■ What is needed: In the data below, find every line with the word "where" and copy it out.

· · · · · · ·

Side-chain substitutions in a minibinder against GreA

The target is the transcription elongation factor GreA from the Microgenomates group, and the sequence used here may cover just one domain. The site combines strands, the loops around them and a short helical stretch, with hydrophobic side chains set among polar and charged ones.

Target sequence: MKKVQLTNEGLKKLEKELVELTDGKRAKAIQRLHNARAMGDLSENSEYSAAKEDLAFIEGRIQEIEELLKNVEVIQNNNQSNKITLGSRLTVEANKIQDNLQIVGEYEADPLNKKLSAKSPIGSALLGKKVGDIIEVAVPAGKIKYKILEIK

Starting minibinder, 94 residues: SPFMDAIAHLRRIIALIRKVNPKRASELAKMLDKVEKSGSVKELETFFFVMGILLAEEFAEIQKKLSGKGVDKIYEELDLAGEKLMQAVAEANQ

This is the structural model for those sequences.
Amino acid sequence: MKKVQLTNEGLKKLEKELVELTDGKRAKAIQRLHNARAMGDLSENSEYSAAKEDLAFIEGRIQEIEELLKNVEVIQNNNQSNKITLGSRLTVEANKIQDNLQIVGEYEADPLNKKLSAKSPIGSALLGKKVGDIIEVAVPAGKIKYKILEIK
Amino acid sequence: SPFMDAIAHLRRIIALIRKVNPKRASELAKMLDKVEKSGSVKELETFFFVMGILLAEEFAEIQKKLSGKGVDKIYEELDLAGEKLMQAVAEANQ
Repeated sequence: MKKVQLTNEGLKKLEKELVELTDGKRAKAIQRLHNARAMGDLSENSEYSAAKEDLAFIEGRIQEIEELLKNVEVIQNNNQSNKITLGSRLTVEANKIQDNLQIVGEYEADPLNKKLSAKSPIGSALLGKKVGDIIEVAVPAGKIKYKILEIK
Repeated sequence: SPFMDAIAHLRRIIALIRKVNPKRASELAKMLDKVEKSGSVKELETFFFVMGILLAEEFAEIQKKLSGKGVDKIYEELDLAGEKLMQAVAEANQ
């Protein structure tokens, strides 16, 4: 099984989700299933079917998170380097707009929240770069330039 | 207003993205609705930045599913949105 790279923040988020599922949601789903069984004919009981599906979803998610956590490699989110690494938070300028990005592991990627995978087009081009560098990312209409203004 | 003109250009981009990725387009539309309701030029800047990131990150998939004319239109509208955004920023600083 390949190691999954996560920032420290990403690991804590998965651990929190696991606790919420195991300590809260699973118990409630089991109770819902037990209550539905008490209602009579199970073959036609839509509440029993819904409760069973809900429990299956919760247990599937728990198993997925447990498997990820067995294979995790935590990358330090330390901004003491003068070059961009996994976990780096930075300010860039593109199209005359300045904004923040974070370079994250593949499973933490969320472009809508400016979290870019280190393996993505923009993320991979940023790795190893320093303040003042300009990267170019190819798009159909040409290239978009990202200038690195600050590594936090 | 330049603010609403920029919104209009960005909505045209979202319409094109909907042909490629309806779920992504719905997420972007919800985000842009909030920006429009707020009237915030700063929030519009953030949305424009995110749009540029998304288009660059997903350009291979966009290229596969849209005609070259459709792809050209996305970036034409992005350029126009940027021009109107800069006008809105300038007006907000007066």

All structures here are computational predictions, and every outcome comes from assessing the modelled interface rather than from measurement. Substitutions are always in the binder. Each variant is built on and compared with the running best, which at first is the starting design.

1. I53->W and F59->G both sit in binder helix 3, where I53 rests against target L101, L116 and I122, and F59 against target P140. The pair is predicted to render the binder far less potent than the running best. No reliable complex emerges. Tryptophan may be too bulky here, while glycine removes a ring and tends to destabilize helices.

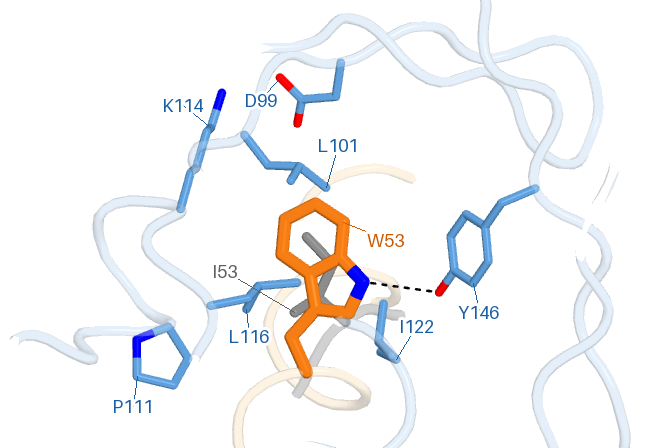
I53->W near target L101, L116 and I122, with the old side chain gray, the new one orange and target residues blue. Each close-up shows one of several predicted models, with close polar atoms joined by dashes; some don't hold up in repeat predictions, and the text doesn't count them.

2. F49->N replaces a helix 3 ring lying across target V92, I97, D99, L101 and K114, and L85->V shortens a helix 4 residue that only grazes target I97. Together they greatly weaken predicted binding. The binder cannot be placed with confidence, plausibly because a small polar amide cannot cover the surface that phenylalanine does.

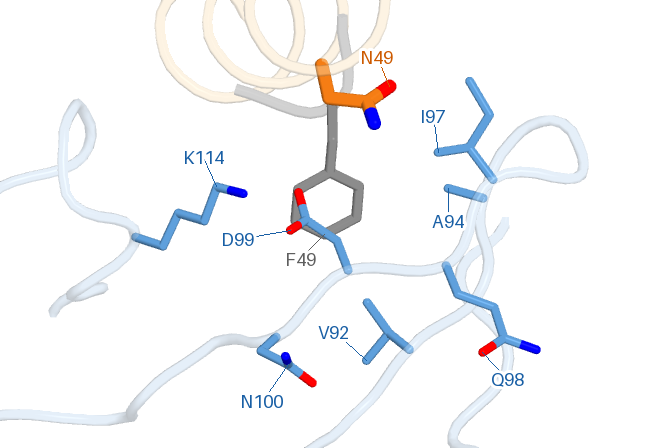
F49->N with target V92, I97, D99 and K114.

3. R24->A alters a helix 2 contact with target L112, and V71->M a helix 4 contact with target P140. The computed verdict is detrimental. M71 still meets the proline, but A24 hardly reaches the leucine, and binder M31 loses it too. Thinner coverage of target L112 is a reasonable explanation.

· · · · · · ·

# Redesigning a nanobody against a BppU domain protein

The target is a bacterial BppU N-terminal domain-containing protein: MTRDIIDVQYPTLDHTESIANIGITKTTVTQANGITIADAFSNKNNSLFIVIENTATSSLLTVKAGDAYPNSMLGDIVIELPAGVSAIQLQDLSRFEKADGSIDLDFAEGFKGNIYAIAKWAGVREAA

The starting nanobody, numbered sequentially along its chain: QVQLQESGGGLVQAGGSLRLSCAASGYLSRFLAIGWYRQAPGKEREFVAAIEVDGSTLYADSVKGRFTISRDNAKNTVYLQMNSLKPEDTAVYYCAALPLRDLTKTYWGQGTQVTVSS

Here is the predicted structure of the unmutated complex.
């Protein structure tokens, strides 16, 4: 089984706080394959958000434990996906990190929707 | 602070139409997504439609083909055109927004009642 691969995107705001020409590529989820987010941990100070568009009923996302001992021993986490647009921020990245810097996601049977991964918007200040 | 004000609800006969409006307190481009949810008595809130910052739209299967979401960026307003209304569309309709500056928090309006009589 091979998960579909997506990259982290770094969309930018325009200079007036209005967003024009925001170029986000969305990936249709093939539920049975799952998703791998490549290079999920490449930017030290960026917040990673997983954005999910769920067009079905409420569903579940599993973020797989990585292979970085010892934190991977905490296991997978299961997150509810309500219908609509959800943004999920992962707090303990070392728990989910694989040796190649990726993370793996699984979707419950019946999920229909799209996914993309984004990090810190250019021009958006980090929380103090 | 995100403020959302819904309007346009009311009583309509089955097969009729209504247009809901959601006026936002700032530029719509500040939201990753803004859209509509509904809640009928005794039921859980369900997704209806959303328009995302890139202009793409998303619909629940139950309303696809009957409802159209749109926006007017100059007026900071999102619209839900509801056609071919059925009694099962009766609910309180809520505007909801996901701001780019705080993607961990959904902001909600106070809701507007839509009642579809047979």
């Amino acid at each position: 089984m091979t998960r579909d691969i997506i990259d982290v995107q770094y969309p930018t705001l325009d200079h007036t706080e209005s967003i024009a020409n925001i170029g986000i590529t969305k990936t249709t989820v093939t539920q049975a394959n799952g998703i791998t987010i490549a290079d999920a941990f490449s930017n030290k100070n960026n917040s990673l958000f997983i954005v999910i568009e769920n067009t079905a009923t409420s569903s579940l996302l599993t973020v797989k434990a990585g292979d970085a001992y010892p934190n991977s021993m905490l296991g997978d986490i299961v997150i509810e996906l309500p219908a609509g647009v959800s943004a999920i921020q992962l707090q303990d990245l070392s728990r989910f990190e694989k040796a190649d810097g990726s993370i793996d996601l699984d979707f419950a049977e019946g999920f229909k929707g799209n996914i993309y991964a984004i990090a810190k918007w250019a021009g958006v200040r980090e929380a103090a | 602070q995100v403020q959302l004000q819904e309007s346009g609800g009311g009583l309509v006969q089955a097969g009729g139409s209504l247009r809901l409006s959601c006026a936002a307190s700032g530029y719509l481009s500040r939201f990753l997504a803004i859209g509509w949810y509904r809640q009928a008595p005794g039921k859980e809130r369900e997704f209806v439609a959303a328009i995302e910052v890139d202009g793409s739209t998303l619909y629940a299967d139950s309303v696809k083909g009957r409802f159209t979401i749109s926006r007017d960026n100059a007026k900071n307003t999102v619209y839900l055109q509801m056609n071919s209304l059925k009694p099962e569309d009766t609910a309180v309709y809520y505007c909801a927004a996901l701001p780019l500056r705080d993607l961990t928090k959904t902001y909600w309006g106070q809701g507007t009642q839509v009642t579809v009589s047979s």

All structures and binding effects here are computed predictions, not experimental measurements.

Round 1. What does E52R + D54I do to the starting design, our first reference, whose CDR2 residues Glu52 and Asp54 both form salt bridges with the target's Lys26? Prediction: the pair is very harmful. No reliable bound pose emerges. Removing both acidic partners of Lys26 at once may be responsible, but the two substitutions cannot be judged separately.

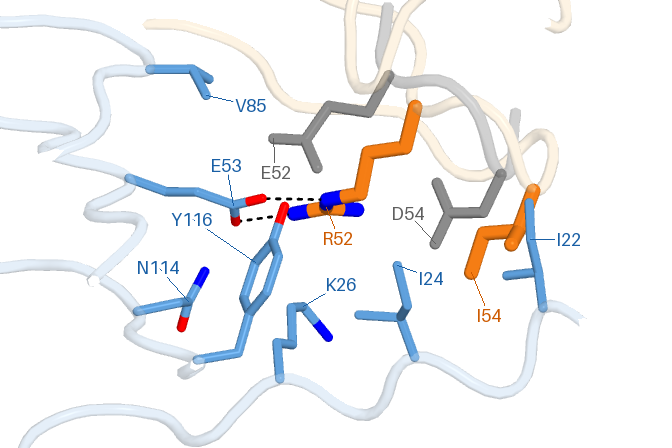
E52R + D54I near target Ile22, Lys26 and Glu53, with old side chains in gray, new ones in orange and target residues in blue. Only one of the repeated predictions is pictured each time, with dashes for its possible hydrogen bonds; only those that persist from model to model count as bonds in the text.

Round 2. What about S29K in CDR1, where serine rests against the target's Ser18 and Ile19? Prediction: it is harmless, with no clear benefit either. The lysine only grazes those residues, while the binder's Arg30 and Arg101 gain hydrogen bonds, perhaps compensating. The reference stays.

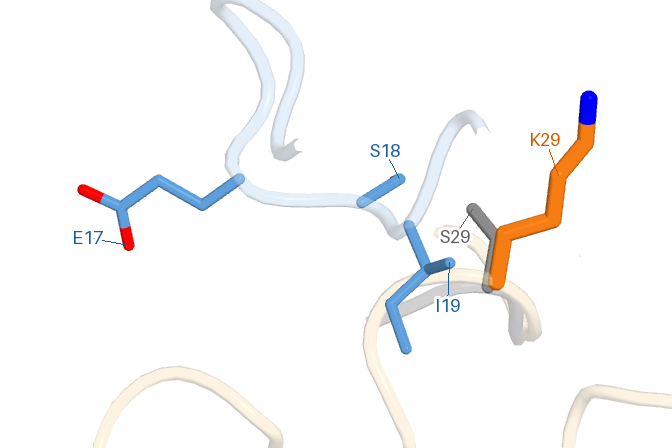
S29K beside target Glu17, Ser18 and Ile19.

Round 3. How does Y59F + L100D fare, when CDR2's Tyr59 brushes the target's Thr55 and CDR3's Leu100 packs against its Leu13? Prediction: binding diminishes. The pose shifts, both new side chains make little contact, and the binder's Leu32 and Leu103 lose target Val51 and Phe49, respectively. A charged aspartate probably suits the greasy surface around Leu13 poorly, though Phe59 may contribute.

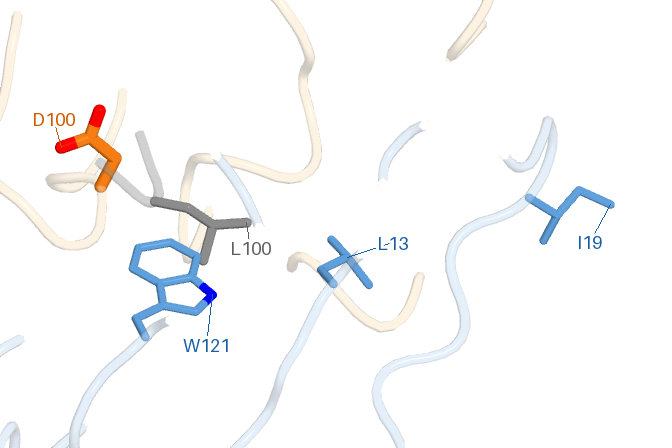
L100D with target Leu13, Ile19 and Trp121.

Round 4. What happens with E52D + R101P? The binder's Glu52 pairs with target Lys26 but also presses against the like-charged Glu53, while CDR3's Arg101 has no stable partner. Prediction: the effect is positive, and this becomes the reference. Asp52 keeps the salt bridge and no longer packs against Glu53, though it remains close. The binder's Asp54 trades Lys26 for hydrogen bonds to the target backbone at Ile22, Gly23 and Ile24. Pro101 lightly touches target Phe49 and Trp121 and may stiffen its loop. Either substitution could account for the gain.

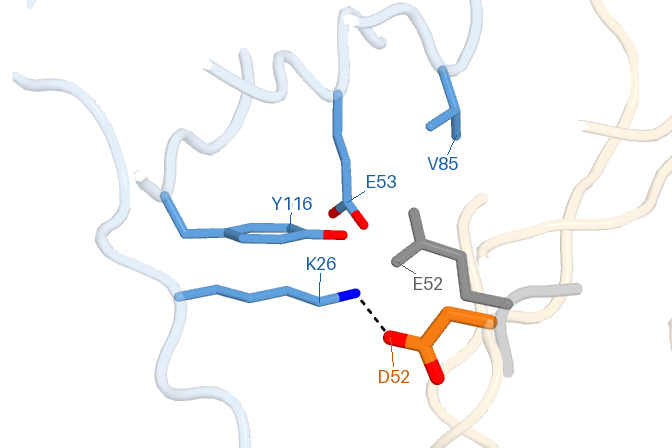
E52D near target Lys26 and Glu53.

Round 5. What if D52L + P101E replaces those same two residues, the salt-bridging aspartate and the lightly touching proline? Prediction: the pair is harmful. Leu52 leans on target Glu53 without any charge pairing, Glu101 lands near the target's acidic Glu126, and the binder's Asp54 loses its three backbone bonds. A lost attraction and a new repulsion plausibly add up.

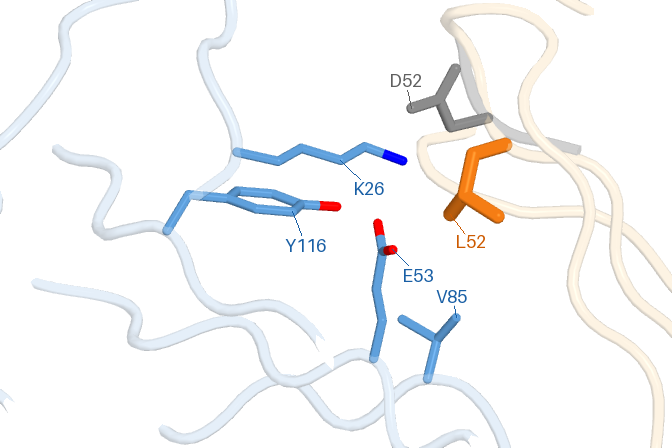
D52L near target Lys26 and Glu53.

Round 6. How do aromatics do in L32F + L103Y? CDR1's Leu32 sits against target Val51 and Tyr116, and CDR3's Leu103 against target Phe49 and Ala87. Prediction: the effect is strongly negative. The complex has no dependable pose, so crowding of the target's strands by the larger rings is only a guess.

· · · · · · ·

■ Reply:
1. I53->W and F59->G both sit in binder helix 3, where I53 rests against target L101, L116 and I122, and F59 against target P140. The pair is predicted to render the binder far less potent than the running best. No reliable complex emerges. Tryptophan may be too bulky here, while glycine removes a ring and tends to destabilize helices.
Round 2. What about S29K in CDR1, where serine rests against the target's Ser18 and Ile19? Prediction: it is harmless, with no clear benefit either. The lysine only grazes those residues, while the binder's Arg30 and Arg101 gain hydrogen bonds, perhaps compensating. The reference stays.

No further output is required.